• [Your task] Please repeat the lines below, exactly and only, from the one that holds "The target is" through the one that holds "Computed backbone of".
==*==
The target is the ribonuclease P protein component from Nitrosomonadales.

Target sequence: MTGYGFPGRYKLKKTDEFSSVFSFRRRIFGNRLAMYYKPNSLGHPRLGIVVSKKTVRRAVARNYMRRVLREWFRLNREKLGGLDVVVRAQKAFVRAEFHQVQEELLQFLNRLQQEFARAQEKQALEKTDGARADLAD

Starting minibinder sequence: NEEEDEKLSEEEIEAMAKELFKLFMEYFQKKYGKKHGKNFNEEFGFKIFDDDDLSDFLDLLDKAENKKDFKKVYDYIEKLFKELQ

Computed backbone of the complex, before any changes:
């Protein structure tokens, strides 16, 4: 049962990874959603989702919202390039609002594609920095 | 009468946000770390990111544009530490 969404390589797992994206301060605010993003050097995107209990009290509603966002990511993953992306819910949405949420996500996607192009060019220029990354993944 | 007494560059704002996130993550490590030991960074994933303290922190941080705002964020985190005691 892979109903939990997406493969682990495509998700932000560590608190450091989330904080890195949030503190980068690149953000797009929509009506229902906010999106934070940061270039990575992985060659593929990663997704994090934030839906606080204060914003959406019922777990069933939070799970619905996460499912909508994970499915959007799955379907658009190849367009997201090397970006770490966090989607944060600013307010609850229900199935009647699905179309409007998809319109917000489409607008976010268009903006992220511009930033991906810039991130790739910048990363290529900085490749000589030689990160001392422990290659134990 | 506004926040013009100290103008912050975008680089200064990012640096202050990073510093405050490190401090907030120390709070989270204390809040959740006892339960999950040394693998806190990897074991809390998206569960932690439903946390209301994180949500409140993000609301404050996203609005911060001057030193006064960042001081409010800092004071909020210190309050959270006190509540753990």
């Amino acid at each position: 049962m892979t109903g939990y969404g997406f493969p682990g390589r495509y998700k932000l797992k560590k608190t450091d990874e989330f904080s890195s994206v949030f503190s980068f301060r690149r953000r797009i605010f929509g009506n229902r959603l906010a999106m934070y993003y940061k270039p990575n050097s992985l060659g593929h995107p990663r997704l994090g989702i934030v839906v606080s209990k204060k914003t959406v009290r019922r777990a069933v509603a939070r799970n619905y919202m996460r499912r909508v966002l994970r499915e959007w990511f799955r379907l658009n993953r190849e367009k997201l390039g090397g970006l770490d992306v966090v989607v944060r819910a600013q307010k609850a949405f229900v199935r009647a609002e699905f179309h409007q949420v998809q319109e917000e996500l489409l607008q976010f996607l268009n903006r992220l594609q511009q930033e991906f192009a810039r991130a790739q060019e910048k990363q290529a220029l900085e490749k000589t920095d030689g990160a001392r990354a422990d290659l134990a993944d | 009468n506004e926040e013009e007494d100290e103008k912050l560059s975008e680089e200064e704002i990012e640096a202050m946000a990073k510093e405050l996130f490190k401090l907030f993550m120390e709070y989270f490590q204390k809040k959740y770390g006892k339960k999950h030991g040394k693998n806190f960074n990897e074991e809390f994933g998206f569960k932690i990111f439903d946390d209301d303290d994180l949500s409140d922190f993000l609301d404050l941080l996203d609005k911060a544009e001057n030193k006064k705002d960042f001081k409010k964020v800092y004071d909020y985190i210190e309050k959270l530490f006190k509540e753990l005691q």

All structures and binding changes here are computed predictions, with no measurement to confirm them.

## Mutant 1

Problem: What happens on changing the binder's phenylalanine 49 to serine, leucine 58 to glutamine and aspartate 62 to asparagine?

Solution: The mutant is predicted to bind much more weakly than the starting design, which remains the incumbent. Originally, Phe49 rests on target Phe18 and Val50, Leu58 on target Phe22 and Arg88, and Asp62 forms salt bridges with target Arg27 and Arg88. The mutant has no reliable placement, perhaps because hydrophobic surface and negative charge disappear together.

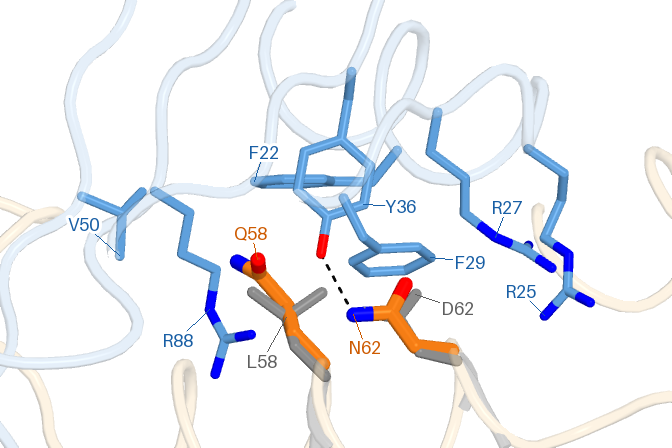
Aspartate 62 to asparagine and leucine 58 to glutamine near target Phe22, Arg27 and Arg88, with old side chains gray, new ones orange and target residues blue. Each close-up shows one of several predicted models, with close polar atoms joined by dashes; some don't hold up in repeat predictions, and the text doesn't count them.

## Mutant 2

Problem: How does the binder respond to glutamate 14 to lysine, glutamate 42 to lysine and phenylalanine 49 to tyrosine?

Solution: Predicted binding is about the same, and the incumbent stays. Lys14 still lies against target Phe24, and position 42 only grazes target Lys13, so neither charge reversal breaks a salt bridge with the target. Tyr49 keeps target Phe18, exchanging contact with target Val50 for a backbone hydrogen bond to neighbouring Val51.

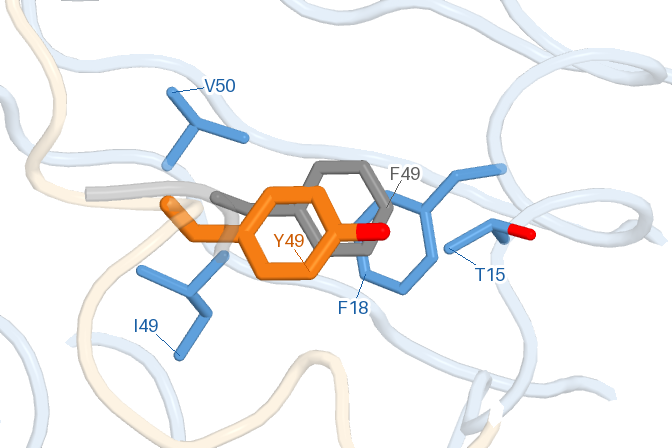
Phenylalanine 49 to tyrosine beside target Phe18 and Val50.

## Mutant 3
==*==
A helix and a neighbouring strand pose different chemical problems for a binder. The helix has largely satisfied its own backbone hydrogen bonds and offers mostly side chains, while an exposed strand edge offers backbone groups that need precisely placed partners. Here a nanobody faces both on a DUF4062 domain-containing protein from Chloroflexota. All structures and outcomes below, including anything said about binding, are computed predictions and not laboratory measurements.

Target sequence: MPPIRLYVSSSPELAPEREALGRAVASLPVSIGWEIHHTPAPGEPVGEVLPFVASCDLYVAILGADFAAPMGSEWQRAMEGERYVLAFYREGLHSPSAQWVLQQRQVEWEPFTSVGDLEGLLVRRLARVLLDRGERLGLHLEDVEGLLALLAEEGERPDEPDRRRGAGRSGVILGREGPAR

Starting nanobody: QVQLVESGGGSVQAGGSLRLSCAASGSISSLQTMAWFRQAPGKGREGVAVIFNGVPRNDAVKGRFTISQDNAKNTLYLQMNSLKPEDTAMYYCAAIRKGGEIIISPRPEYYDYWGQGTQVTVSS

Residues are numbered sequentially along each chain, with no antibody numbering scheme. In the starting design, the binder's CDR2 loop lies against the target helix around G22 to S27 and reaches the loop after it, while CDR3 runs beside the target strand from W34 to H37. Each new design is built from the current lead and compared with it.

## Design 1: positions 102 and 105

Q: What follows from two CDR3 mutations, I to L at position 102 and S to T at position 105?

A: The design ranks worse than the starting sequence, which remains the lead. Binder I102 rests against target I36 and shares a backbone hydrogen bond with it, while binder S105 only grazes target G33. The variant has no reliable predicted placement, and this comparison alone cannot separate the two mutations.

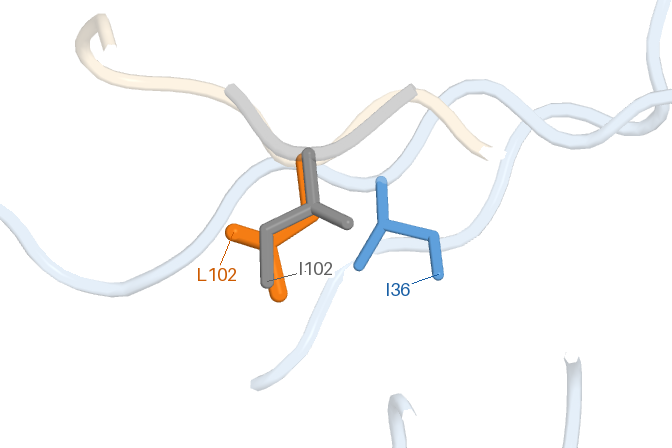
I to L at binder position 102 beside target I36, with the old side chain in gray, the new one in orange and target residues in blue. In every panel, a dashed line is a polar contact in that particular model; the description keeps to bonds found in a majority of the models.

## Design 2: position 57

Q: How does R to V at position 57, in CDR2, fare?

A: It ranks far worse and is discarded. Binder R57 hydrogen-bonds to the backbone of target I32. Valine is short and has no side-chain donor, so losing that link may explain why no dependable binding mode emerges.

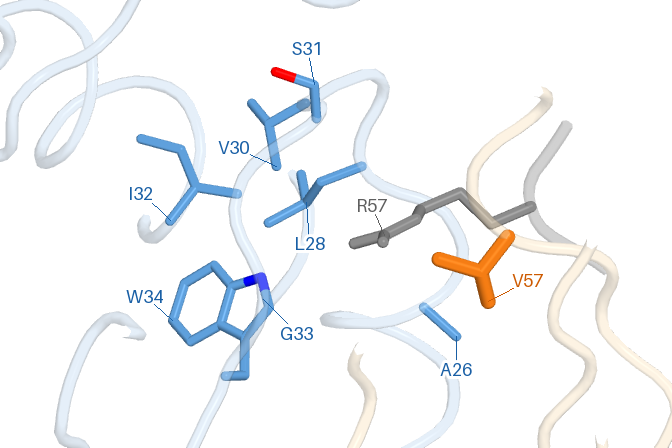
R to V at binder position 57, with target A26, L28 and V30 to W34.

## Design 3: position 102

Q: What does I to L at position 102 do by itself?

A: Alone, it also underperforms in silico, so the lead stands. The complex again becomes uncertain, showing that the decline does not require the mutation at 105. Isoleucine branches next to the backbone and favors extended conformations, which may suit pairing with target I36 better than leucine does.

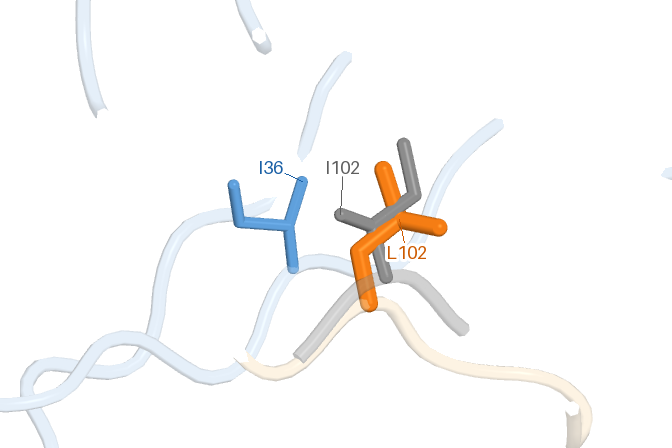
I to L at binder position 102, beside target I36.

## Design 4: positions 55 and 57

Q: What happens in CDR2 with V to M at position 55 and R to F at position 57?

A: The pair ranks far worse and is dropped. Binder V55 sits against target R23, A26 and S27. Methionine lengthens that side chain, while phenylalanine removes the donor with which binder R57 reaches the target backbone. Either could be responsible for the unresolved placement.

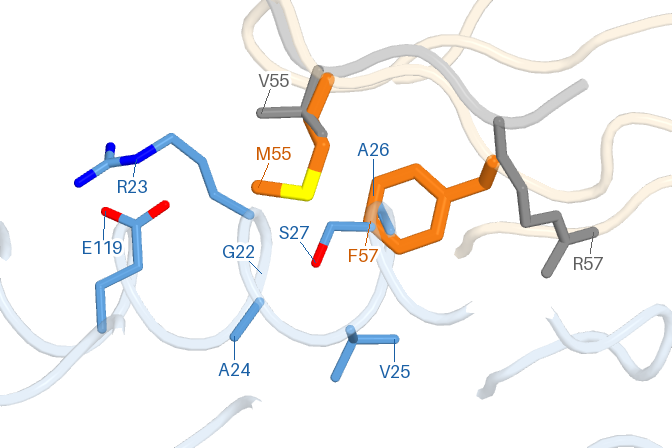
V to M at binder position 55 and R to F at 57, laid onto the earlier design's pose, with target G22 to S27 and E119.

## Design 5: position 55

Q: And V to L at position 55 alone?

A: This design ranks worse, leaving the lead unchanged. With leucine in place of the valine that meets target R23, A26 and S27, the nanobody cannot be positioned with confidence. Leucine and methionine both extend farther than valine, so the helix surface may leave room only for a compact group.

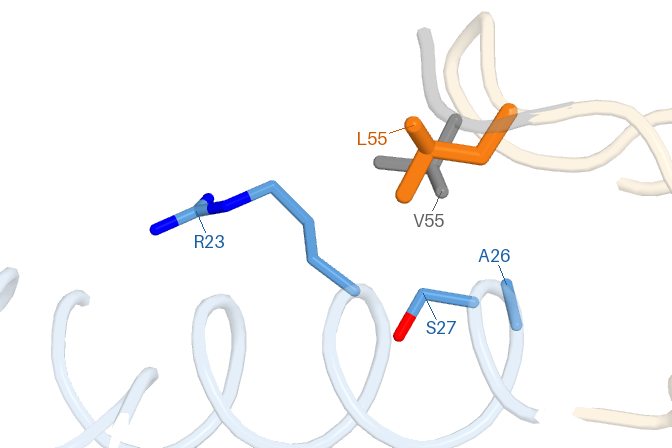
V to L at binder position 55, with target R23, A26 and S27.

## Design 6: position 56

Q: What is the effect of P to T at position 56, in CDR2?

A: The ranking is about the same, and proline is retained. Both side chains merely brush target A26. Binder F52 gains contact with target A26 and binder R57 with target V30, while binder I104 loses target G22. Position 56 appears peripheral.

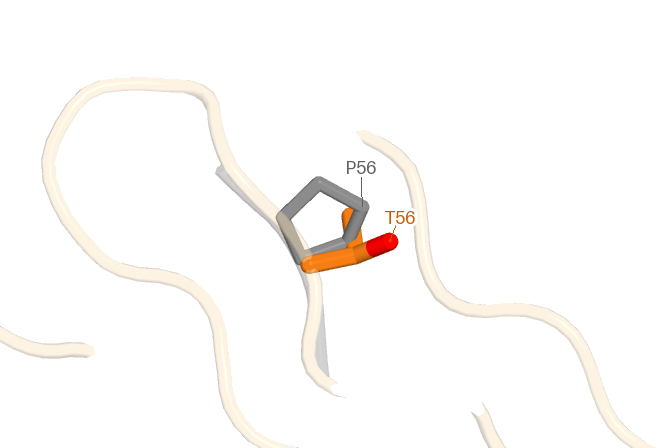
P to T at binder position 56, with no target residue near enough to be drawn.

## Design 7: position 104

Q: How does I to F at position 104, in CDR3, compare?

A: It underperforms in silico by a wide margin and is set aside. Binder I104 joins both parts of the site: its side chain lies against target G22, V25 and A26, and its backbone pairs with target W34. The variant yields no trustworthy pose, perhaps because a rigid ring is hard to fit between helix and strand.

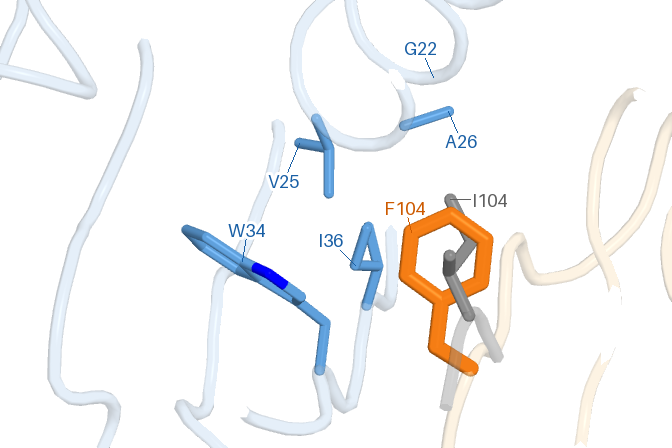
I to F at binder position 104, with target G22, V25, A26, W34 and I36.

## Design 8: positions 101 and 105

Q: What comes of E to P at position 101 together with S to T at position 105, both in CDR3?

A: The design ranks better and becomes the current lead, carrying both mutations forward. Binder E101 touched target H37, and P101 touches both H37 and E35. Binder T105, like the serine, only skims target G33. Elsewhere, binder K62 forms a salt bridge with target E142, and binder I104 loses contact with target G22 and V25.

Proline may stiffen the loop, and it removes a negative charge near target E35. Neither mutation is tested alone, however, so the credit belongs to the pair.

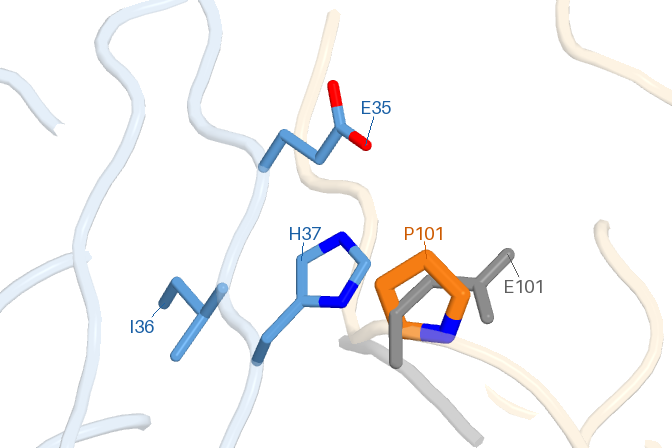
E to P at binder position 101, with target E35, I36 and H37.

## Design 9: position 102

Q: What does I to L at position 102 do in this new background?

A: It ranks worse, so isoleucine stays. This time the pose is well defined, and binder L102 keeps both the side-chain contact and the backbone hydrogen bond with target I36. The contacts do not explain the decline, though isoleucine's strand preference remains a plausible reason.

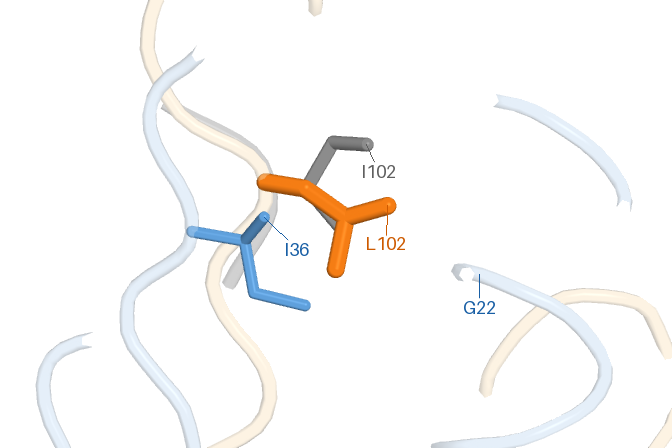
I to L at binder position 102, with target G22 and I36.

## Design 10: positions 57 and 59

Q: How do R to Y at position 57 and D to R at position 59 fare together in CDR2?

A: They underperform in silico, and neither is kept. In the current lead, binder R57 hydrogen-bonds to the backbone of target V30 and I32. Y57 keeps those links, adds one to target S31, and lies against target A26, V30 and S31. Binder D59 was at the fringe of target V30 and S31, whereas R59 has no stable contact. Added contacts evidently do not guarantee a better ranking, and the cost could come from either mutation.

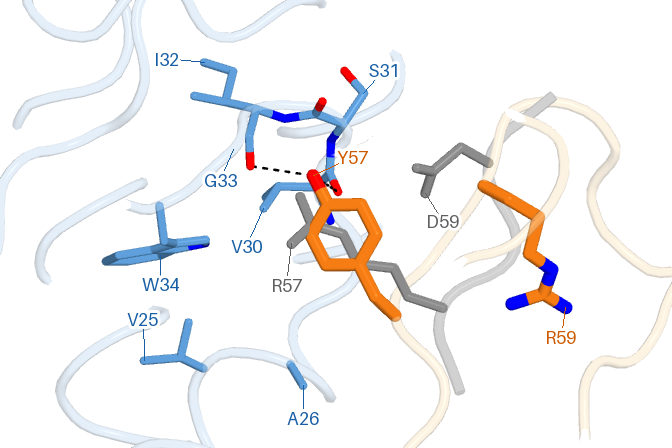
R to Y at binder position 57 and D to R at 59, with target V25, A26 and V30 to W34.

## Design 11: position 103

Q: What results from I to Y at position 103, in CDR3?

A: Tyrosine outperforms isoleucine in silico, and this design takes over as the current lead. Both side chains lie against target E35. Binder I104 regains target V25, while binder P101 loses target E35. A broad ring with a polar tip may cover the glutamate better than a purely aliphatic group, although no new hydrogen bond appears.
==*==
• [Task answer]
The target is the ribonuclease P protein component from Nitrosomonadales.

Target sequence: MTGYGFPGRYKLKKTDEFSSVFSFRRRIFGNRLAMYYKPNSLGHPRLGIVVSKKTVRRAVARNYMRRVLREWFRLNREKLGGLDVVVRAQKAFVRAEFHQVQEELLQFLNRLQQEFARAQEKQALEKTDGARADLAD

Starting minibinder sequence: NEEEDEKLSEEEIEAMAKELFKLFMEYFQKKYGKKHGKNFNEEFGFKIFDDDDLSDFLDLLDKAENKKDFKKVYDYIEKLFKELQ

Computed backbone of the complex, before any changes:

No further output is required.